A considerable body of epidemiological data suggest beneficial health effects of sunlight but the interpretation of these data can be contentious. Rickets is a disease of poor diet or inadequate sun exposure resulting in low vitamin D levels and correction of either of these factors is therapeutic. The case for the benefits of vitamin D in other conditions is less clear-cut. Observational studies show that subjects with high levels of circulating vitamin D are less likely to have cardiovascular disease, hypertension, type 2 diabetes or multiple sclerosis than those with low levels. Correlation should not be confused with causation, however, and the results of intervention studies in which vitamin D supplementation has been given have been disappointing. Ill health may lead to reduced sun exposure and thus low vitamin D levels (reverse causation), or vitamin D levels might be acting as a marker for sunlight exposure, which is beneficial via a different mechanism (confounding). A newly identified alternative mechanism is mediated by the vasodilator nitric oxide. The skin contains large stores of nitrate and nitrite, which are converted by sunlight to the nitric oxide from where it enters the circulation and lowers blood pressure. Other mechanisms may also exist.

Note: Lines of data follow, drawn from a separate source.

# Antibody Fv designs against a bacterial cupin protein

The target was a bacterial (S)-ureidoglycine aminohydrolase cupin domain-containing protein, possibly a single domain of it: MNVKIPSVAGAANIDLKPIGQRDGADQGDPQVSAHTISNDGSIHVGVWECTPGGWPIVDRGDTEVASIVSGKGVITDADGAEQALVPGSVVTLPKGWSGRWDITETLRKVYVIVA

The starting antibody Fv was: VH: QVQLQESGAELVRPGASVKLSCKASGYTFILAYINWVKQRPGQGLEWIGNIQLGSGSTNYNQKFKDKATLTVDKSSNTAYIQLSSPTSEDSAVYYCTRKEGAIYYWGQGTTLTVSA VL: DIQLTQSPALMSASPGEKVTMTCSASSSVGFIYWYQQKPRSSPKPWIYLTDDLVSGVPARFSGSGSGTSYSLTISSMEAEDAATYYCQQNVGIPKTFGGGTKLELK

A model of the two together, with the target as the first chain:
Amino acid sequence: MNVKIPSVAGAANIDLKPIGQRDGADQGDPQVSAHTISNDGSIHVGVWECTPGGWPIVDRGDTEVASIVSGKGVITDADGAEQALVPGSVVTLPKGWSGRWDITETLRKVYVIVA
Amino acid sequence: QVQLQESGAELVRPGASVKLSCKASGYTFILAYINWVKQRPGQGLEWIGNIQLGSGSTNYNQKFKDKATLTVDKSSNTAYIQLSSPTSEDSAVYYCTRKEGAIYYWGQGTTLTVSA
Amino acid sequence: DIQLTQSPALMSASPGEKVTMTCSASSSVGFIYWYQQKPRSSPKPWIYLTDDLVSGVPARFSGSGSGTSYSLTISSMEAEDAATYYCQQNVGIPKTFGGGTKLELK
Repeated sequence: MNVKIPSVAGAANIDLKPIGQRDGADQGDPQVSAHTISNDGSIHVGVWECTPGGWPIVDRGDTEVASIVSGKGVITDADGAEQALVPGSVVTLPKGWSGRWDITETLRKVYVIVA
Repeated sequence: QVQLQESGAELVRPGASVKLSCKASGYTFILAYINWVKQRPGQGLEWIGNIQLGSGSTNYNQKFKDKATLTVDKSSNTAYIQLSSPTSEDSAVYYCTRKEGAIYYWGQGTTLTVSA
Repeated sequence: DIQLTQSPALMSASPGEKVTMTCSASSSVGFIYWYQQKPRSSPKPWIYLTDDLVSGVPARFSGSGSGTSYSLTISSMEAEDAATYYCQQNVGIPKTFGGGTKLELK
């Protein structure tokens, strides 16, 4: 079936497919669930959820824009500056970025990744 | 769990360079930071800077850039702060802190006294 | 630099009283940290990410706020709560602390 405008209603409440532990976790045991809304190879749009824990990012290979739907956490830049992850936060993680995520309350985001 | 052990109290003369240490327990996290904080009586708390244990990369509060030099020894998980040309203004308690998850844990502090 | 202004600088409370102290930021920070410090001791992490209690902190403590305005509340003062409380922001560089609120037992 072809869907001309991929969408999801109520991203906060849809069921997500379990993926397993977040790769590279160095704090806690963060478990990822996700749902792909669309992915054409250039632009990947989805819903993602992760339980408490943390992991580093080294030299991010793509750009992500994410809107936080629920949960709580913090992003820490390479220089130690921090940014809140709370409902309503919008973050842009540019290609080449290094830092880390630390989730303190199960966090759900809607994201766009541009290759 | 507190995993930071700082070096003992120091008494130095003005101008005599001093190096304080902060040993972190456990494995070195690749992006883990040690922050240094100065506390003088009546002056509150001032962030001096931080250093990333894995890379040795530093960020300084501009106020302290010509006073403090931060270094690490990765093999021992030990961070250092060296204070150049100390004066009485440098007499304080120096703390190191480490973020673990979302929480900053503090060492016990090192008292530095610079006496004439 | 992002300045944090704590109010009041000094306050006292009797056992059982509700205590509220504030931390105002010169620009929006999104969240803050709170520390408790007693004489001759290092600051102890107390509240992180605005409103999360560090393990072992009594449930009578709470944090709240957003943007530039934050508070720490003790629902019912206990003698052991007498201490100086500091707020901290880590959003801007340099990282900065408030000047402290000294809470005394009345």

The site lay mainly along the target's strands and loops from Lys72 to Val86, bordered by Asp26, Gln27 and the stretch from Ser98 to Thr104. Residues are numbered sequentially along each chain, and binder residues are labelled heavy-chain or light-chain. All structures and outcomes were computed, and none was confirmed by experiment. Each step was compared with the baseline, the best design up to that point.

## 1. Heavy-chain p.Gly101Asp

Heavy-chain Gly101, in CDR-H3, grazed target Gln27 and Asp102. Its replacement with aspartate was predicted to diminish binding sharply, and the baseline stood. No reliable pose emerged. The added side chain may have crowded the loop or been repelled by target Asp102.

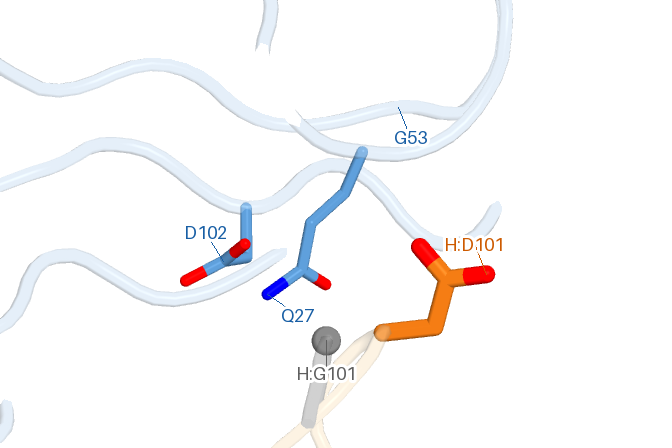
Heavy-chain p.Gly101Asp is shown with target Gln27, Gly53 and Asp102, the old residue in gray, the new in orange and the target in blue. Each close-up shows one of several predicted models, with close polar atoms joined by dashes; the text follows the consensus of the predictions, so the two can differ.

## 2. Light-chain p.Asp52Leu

Clinically, UVR is helpful in the treatment of diseases such as psoriasis and eczema, but at the same time use of tanning lamps, particularly by young people, increases the risk of developing melanoma and non-melanoma skin cancers. Excess UV exposure also leads to photoageing, and may cause or worsen several skin disorders (Figure 18.2).

Sunburn

Cause

UVB penetrates the epidermis and superficial dermis, stimulating the production and release of prostaglandins, leukotrienes, histamine, interleukin 1 (IL-1) and tumour necrosis factor α (TNF-α). These cause pain and stimulate the production of the inducible nitric oxide synthase (iNOS) enzyme. This generates very high local concentrations of nitric oxide which causes the characteristic dermal vasodilatation and redness.

Presentation and course

Skin exposed to too much UVB smarts and becomes red several hours later. Severe sunburn is painful and may blister. The redness is maximal after 1 day, contemporaneously with peak levels of the iNOS enzyme, and then settles over the next 2–3 days, leaving sheet-like desquamation (Figure 18.3), diffuse pigmentation (a ‘tan’) and, sometimes, discrete lentigines.

Differential diagnosis

Phototoxic reactions caused by drugs are like an exaggerated sunburn.

Investigations

None are required.

Treatment

The treatment is symptomatic. Baths may be cooling and oily shake lotions (e.g. oily calamine lotion) or creams are comforting. Potent topical corticosteroids (Formulary 1, p. 401) help if used early and briefly. Oral aspirin (a prostaglandin synthesis inhibitor) relieves the pain.